# Material for this task:
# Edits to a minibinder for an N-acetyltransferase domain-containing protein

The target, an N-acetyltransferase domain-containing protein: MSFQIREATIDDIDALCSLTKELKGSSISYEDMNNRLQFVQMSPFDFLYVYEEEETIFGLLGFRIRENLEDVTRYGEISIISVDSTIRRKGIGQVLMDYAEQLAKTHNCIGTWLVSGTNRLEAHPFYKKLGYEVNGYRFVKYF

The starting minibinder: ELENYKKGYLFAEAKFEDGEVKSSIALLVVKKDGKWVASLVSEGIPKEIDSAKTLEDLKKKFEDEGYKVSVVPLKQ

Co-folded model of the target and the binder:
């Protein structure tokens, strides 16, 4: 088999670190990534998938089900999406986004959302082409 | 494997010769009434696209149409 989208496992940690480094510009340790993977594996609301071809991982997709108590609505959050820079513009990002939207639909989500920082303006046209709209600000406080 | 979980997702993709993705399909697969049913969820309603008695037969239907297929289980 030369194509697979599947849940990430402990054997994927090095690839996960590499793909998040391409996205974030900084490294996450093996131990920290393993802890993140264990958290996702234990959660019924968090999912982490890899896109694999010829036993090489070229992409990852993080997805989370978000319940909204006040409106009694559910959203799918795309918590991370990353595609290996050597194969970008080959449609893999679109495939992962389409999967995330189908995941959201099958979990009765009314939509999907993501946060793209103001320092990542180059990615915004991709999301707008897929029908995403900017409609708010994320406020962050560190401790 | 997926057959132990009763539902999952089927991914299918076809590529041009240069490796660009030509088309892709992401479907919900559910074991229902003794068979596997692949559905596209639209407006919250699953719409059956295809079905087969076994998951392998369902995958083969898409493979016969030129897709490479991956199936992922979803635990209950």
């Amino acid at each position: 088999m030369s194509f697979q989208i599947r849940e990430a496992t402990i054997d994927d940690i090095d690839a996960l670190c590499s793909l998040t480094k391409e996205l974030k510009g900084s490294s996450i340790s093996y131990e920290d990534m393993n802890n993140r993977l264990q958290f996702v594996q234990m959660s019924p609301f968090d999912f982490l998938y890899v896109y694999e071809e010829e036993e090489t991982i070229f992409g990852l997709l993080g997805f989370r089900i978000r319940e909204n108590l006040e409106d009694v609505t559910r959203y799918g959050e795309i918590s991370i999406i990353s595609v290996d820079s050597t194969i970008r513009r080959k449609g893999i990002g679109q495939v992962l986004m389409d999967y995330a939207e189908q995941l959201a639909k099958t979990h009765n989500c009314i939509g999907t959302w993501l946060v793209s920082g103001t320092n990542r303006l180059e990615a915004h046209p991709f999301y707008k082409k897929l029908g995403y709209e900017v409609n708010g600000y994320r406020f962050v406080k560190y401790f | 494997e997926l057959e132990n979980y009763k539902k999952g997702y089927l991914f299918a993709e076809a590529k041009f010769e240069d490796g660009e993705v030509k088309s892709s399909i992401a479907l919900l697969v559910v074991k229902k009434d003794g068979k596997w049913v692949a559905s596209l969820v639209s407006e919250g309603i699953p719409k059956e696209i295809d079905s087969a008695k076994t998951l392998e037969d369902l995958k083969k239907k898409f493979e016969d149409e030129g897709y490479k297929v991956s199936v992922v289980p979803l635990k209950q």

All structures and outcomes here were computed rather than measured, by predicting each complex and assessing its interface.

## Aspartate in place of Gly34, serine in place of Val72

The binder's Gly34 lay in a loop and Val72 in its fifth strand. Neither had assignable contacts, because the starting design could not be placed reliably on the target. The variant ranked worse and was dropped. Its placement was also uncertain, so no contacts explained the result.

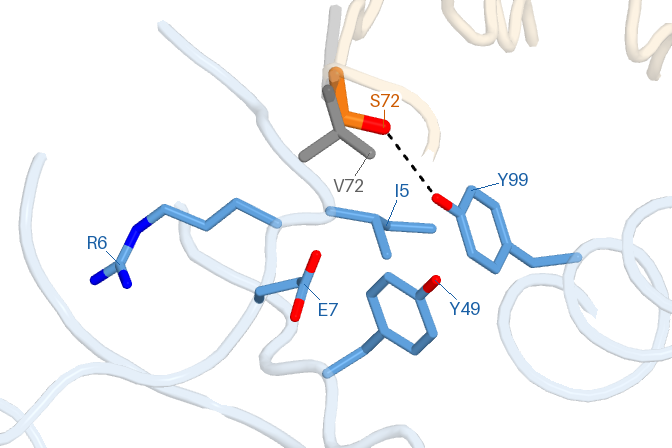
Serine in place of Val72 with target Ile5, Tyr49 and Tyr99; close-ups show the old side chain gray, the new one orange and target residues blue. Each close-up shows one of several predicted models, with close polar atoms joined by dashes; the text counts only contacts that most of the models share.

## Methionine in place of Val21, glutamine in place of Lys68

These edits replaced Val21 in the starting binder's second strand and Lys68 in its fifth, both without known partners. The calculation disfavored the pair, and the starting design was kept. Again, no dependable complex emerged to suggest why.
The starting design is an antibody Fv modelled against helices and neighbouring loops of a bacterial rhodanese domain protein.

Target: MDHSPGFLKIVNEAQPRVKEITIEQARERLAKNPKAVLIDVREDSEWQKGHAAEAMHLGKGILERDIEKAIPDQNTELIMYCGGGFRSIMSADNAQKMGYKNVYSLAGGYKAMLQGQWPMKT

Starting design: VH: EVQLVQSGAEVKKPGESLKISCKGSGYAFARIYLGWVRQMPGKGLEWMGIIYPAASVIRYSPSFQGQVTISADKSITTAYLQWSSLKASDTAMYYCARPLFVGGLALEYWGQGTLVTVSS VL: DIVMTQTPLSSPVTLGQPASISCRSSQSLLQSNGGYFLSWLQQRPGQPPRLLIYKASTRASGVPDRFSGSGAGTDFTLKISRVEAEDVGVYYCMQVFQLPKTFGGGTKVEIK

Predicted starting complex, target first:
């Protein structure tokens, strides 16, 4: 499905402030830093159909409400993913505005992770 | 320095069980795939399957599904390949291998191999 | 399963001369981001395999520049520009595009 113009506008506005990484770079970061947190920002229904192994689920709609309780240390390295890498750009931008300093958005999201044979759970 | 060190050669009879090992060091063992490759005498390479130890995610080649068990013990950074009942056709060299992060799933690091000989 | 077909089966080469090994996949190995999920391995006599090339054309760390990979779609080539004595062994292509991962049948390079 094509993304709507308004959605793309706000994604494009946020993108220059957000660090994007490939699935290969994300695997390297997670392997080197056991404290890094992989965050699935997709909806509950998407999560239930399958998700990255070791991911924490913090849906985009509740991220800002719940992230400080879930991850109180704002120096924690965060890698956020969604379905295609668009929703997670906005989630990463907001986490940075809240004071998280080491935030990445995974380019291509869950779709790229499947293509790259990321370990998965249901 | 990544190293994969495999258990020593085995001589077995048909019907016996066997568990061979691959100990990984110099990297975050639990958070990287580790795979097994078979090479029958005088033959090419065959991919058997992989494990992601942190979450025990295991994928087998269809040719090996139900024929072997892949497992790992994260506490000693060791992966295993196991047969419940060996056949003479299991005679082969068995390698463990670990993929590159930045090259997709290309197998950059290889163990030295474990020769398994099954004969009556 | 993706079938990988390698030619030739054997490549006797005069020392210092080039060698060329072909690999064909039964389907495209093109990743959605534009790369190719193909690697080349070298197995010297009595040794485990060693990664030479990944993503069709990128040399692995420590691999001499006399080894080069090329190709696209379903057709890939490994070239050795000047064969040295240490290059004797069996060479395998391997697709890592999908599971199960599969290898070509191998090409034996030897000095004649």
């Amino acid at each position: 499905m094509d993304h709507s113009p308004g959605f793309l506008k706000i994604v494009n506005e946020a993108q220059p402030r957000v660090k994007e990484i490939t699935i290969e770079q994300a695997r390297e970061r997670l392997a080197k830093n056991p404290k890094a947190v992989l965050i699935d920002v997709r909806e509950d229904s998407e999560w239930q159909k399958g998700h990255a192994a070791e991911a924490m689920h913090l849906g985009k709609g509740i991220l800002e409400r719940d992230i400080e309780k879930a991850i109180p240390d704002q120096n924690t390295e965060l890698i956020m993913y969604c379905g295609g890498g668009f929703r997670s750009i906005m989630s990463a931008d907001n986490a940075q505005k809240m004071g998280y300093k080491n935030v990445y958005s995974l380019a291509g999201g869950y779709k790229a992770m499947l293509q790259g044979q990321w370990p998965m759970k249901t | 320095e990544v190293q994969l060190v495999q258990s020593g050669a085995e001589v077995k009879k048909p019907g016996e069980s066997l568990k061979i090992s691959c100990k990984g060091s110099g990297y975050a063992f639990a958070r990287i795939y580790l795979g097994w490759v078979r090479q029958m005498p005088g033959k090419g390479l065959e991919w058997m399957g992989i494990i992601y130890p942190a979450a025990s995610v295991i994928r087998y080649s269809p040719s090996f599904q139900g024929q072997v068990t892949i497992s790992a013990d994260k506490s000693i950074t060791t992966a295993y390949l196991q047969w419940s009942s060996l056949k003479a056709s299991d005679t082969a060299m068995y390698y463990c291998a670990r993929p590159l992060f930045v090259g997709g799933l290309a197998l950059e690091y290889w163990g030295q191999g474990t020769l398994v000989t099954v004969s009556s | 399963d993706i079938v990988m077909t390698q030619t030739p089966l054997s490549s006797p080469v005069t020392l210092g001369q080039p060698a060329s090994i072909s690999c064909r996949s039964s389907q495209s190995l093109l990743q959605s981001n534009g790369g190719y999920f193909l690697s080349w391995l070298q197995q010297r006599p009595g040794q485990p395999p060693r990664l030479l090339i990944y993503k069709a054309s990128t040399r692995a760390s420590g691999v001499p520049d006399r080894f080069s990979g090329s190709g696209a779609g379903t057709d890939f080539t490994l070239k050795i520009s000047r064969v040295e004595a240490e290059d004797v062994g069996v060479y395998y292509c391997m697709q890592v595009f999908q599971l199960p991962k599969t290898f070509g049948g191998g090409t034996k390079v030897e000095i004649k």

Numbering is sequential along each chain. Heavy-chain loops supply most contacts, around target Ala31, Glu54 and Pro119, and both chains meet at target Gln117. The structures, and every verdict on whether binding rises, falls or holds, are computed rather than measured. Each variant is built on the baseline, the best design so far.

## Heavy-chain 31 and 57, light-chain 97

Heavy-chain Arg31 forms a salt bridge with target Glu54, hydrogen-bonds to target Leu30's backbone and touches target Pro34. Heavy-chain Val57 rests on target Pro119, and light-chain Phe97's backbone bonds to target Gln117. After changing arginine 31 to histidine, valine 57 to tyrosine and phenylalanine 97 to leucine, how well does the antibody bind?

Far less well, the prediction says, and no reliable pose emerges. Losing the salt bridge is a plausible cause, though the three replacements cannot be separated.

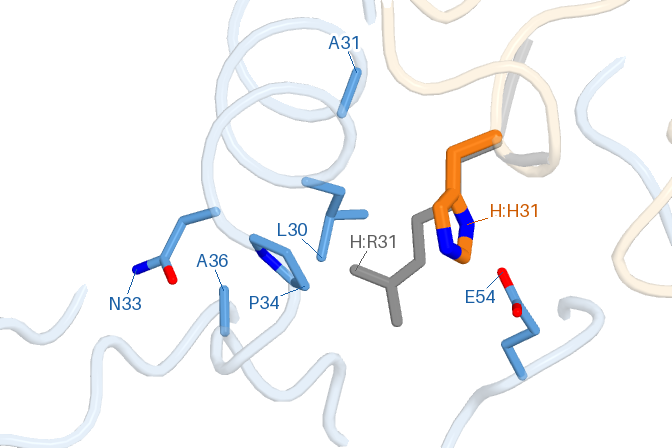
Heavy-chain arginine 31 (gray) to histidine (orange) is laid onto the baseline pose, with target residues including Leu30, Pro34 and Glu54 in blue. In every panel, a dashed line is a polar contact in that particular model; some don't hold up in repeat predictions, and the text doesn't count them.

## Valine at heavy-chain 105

# About this exercise:
Lines from the entries that contain the string "domain" are what must be copied.

# Finished exercise:
# Edits to a minibinder for an N-acetyltransferase domain-containing protein
The target, an N-acetyltransferase domain-containing protein: MSFQIREATIDDIDALCSLTKELKGSSISYEDMNNRLQFVQMSPFDFLYVYEEEETIFGLLGFRIRENLEDVTRYGEISIISVDSTIRRKGIGQVLMDYAEQLAKTHNCIGTWLVSGTNRLEAHPFYKKLGYEVNGYRFVKYF
The starting design is an antibody Fv modelled against helices and neighbouring loops of a bacterial rhodanese domain protein.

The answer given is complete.